Hirofumi Suzuki, Chief FX Strategist at Sumitomo Mitsui Banking Corporation, told CNBC that food inflation is showing signs of easing, particularly with rice prices expected to decelerate more noticeably from August to September.
“As a result, overall inflation is seen heading towards moderation going forward,” he adds, saying that this could be a factor to support a rate hike by the BOJ in September or October.
Japan’s central bank had upgraded its inflation forecasts in its economic outlook report released on July 31, saying that core inflation would come in at 2.7% for its 2025 fiscal year — ending March 2026 — up from its previous forecast of 2.2%.
“Core-core” inflation expectations were raised to 2.8% from 2.3%.
BOJ ‘behind the curve’
The 3.1% headline inflation reading was the 40th straight month that it was above the Bank of Japan’s 2% target.
“The BOJ is behind the curve [in raising interest rates],” Jesper Koll, expert director at Tokyo-based financial services firm Monex Group, told CNBC, citing the hit to purchasing power.
He argued that policy rates would have to climb to 2.5% to 3.5% for real interest rates to hit a neutral level.

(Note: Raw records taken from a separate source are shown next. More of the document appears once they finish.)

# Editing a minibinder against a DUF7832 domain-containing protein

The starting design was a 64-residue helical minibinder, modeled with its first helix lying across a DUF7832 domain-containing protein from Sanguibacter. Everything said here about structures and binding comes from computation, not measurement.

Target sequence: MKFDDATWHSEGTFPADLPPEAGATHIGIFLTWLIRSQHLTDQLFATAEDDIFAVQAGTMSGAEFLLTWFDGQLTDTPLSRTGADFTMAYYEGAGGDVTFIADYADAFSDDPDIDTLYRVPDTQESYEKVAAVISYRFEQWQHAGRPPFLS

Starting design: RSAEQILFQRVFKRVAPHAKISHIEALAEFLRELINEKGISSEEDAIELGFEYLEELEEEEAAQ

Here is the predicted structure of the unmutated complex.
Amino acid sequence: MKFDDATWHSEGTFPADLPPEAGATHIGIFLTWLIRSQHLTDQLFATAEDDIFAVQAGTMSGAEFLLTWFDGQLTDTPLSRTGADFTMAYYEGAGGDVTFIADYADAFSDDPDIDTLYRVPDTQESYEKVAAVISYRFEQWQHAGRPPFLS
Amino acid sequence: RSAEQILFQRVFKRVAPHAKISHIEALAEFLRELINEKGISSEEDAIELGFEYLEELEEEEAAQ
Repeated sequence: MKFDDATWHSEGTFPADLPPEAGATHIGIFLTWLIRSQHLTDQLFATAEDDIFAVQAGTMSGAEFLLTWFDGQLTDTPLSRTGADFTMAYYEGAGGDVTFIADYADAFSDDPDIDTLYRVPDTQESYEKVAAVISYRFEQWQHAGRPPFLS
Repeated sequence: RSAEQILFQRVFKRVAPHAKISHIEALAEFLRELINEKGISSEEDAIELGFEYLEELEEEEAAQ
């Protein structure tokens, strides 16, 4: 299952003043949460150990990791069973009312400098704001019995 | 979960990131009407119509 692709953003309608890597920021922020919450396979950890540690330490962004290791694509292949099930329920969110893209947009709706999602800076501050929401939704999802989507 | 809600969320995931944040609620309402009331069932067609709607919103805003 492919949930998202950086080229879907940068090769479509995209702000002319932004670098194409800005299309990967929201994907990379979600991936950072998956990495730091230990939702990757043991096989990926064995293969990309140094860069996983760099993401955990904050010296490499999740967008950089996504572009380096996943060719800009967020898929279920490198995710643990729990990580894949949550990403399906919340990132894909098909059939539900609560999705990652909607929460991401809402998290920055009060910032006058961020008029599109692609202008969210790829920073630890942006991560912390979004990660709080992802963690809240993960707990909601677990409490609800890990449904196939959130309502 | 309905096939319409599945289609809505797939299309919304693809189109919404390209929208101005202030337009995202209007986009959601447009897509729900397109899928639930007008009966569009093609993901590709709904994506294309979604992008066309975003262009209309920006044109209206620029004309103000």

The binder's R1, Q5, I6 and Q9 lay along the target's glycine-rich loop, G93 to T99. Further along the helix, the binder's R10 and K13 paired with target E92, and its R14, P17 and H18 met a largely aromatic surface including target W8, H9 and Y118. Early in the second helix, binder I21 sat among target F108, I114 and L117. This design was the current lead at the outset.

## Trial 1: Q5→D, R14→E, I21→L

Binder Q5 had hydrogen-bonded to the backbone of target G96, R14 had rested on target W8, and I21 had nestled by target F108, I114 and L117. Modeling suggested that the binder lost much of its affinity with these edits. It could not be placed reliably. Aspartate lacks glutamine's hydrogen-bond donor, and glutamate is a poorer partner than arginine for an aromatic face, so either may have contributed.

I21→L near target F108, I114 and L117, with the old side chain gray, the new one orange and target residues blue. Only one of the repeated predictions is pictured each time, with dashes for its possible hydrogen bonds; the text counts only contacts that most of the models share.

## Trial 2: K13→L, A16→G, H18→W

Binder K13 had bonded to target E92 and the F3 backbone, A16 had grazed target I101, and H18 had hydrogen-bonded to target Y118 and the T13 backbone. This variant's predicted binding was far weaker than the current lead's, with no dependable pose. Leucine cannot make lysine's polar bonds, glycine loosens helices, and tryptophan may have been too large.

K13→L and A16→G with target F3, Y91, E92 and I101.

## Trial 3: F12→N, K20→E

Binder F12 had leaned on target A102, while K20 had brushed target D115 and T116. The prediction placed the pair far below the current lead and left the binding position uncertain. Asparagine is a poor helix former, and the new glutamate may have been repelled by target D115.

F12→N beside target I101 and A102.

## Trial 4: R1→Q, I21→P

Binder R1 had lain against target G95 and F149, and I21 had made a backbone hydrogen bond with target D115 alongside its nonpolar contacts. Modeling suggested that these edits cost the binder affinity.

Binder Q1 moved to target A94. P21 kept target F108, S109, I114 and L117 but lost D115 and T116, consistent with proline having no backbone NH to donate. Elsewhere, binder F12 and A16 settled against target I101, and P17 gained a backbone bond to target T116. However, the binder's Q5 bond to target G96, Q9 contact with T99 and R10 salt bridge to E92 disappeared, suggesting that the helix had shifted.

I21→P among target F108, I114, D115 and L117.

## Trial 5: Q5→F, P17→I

The BOJ’s policy rate currently stands at 0.5%.
“We’ve come full circle: in the 1990s the BOJ lost credibility by doing ‘too little too late’ in the fight against deflation; and now is is doing ‘too little too late’ in the fight against inflation,” he said, referring to the Japanese asset bubble which burst in the 1990s, leading to a multi decade slowdown in growth and deflation in the Japanese economy.
The inflation figure comes after Japan’s economy grew a better-than-expected 0.3% in the second quarter from the previous three months, mainly supported by net exports.
However, Japan’s trade saw sluggish numbers in July, with exports falling at its sharpest pace in over four years as shipments to its two largest markets — the United States and China — declined.
Japan reached a deal with Washington on July 22 that saw its so-called “reciprocal tariff” lowered to 15% from the 25% threatened by U.S. President Donald Trump earlier that month.